Germany's ZEW Indicator of Economic Sentiment suggested the economic recovery, which slowed at the end of last year, is back on track and that analysts are less fearful now about the impact of the region's debt crisis on the growth outlook.

The economic weakness at the turn of the year is starting to look more and more like it was just a mere dent, said Rainer Sartoris, an analyst at HSBC Trinkaus.

A successful bond auction of three-year debt by Italy, where yields fell to their lowest level since March 2011, added to the sense that risk aversion prompted by the Moody's announcement was overdone.

Good auction, pretty much unaffected by yesterday's downgrades from Moody's, said Peter Chatwell, a rate strategist at Credit Agricole CIB.

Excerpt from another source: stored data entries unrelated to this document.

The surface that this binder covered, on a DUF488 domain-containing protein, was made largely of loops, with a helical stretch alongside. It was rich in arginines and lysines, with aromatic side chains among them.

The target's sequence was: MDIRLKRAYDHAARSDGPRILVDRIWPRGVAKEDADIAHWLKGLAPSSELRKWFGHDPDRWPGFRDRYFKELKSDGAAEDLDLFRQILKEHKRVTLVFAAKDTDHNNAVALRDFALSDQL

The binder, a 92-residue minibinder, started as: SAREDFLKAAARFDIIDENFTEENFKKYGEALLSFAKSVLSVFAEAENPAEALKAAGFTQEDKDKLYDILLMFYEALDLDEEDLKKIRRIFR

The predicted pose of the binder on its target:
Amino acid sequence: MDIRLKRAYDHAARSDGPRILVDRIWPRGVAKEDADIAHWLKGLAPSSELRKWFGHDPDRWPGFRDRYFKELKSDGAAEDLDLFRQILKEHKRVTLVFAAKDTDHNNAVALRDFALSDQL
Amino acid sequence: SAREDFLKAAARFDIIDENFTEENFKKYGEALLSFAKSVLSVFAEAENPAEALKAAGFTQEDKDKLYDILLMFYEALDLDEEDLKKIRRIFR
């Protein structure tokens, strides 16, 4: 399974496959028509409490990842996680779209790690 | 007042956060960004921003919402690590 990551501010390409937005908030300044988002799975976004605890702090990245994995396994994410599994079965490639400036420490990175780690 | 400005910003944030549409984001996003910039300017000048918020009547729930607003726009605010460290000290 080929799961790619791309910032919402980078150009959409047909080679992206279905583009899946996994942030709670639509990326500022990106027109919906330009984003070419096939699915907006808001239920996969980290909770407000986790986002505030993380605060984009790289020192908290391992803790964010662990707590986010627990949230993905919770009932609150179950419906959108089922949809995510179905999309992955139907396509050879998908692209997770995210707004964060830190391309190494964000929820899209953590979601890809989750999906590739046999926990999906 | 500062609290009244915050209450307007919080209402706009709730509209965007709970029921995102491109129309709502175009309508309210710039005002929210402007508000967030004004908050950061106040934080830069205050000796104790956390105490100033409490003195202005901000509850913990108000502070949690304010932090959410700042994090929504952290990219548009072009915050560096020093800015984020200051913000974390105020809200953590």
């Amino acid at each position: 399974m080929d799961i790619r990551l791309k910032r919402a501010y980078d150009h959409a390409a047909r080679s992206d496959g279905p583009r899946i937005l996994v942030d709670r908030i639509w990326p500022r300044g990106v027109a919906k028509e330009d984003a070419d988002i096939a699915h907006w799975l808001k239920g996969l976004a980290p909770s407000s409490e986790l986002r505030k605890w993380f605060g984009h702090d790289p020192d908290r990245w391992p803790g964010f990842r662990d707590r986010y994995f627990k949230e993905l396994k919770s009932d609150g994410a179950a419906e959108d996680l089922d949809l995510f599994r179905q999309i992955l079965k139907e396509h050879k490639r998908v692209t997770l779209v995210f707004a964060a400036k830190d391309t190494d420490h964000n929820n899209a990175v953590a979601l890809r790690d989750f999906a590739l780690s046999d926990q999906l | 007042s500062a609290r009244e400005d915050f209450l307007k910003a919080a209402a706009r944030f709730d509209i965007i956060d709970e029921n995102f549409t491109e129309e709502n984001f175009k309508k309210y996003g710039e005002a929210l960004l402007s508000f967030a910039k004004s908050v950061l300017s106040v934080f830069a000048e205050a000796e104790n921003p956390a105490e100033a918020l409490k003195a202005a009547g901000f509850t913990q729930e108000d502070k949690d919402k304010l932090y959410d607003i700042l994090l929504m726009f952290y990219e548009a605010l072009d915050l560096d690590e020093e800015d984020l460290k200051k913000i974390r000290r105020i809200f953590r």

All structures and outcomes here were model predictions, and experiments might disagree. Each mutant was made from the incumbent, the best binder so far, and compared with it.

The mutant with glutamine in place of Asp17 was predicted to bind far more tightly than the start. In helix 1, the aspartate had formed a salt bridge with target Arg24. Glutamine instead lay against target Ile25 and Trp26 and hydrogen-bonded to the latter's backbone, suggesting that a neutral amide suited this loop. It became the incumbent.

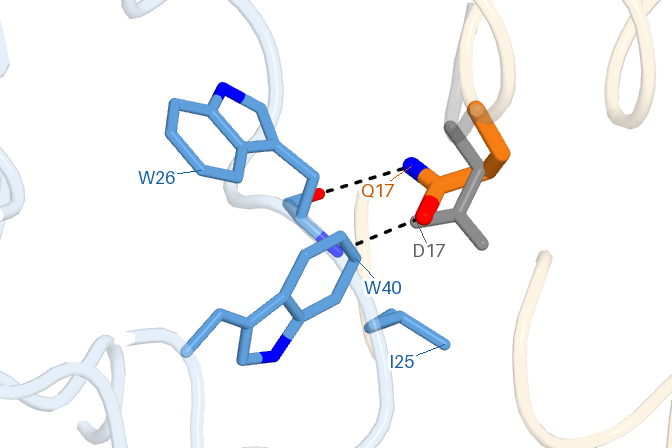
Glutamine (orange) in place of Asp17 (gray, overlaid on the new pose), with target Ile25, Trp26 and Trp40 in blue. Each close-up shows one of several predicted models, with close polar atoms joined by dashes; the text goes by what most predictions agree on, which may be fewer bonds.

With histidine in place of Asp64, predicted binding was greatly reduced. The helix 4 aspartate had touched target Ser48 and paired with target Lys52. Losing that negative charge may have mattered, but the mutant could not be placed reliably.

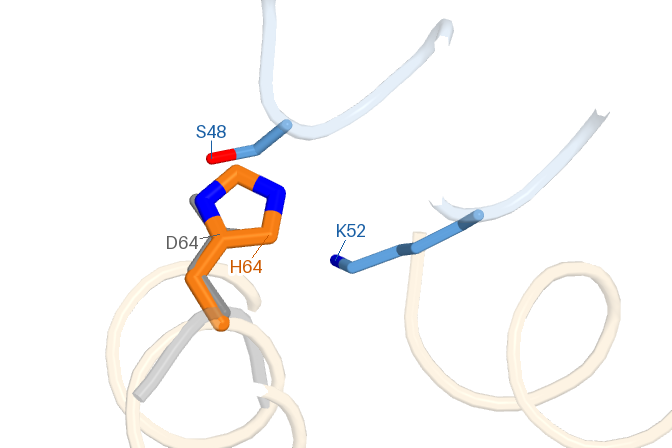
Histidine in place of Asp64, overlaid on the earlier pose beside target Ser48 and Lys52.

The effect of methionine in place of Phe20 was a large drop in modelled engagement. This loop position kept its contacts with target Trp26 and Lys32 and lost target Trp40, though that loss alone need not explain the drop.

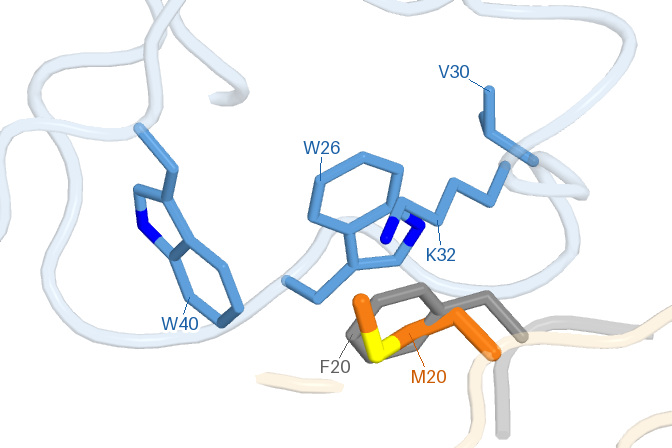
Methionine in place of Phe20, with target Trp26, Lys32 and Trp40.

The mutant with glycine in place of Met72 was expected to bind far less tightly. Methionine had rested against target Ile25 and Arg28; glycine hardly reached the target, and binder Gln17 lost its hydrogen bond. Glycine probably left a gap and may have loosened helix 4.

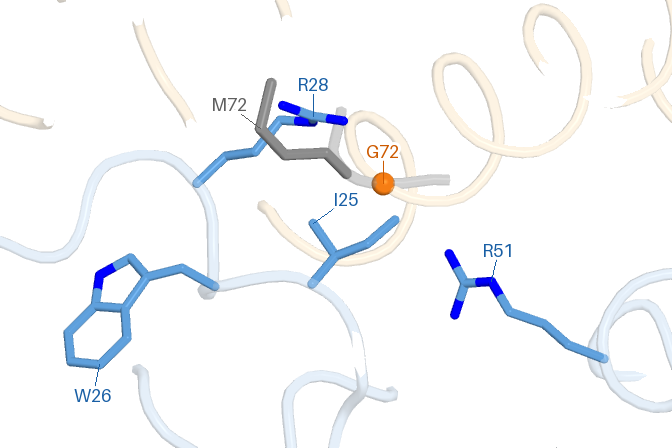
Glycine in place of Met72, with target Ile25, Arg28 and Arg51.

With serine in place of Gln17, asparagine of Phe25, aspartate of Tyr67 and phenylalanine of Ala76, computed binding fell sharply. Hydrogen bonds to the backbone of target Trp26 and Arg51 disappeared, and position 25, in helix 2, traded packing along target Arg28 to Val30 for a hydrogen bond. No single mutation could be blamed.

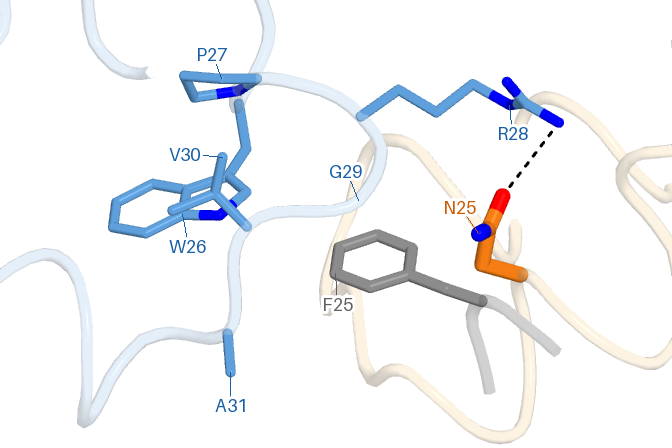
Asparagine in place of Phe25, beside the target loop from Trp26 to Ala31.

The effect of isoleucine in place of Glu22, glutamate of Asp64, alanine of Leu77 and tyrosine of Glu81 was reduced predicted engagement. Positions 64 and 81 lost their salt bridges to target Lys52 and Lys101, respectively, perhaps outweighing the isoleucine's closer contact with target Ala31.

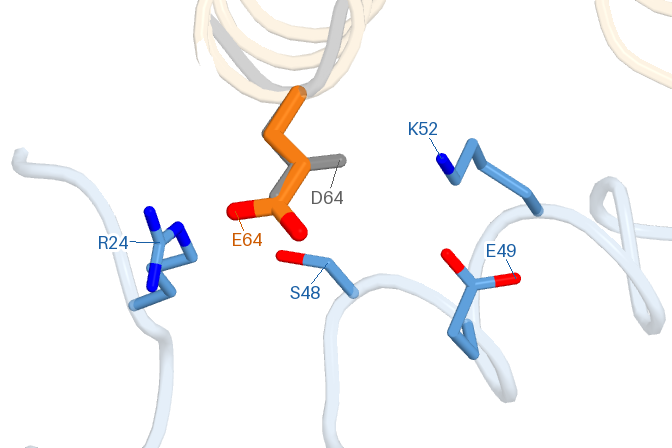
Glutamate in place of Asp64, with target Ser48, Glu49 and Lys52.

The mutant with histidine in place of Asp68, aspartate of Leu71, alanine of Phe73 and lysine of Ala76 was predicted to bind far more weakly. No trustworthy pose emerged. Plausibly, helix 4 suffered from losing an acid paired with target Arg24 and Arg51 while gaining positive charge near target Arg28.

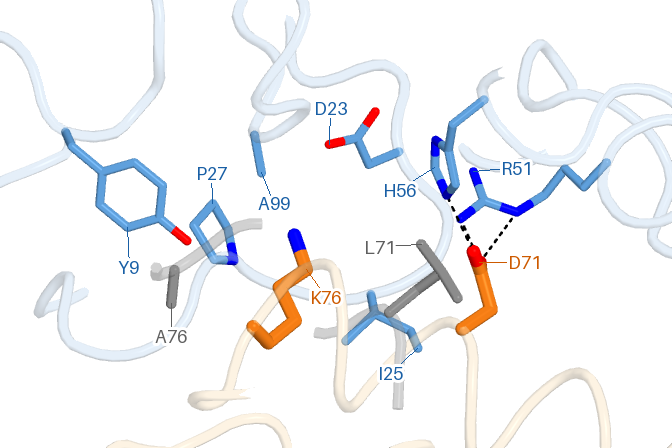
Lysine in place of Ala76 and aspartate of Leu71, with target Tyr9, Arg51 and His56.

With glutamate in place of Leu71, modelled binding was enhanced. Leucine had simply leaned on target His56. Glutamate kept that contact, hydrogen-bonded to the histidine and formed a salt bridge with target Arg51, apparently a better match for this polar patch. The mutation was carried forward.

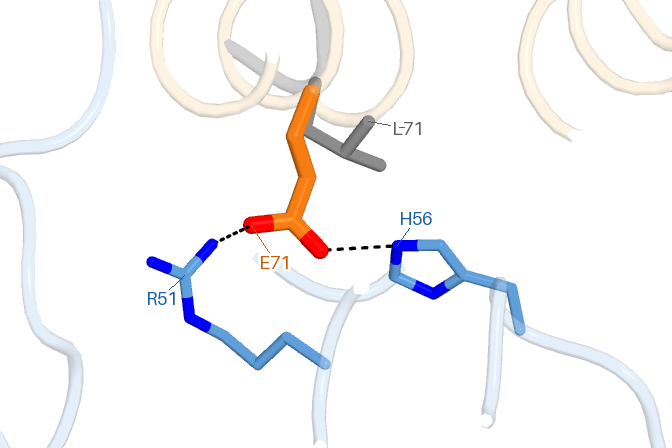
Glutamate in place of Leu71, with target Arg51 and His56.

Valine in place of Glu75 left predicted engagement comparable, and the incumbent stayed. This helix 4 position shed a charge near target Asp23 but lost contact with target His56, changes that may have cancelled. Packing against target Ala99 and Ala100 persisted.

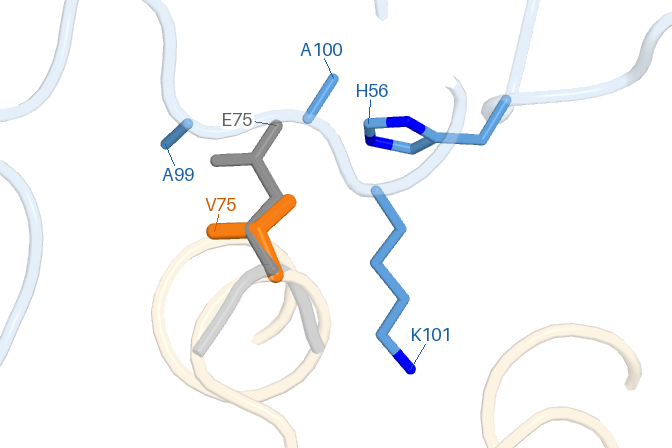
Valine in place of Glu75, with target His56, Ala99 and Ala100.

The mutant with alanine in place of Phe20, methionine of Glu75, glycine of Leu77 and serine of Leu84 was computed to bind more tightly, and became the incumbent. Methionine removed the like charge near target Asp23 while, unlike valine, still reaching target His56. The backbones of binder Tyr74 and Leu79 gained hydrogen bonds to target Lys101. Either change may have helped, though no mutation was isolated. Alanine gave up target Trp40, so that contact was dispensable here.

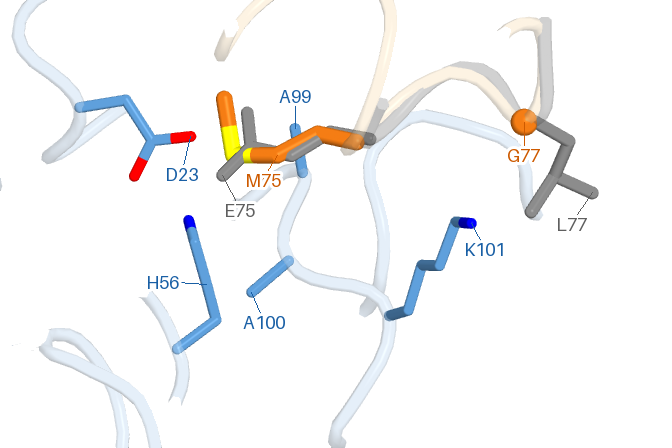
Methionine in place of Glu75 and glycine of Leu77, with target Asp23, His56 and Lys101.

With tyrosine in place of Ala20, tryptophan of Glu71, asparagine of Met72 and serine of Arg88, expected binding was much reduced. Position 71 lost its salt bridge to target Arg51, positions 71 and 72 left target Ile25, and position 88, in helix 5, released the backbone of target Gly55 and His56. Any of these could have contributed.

The euro rose to $1.3205 from around $1.3185 before the ZEW survey was released. German Bund futures sank to a session low of 138.14, down 9 ticks on the day, having stood flat ahead of the release.

The FTSEurofirst 300 index <.FTEU3> turned flat at 1,071.22 points, having traded in the red ahead of the survey release, largely in response to Moody's announcement it may cut the AAA ratings of France, Britain and Austria, while it downgraded Italy, Portugal, Spain, Slovakia, Slovenia and Malta.

The broad MSCI All Country World Index <.MIWD00000PUS> was also virtually flat at 326.61 after Asian shares earlier fell on the Moody's announcement and its warning over the UK, which had previously been seen as something of a safe haven for investors looking to diversify away from the euro zone.

Investors had also become worried about whether the European Union and the International Monetary Fund would judge adequate new austerity cuts approved by the Greek parliament, which are needed to release bailout funds and avoid a chaotic default.


The U.S. dollar strengthened against the yen and Tokyo stocks rose <.n225> when Japan's central bank surprised markets with a further loosening of monetary policy by increasing its asset buying and lending scheme.

Although not expected so soon, the move tallies with easier stances adopted by other major developed world central banks as they seek to support a modest recovery in the global economic outlook and encouraged investors to move into riskier assets like equities.

Cheap loans from the European Central Bank and the prospect of a lot more of this type of funding at the end of the month helped Italy sell 6.0 billion euros of new government at average yields of 3.41 percent, compared with 4.83 percent in mid-January.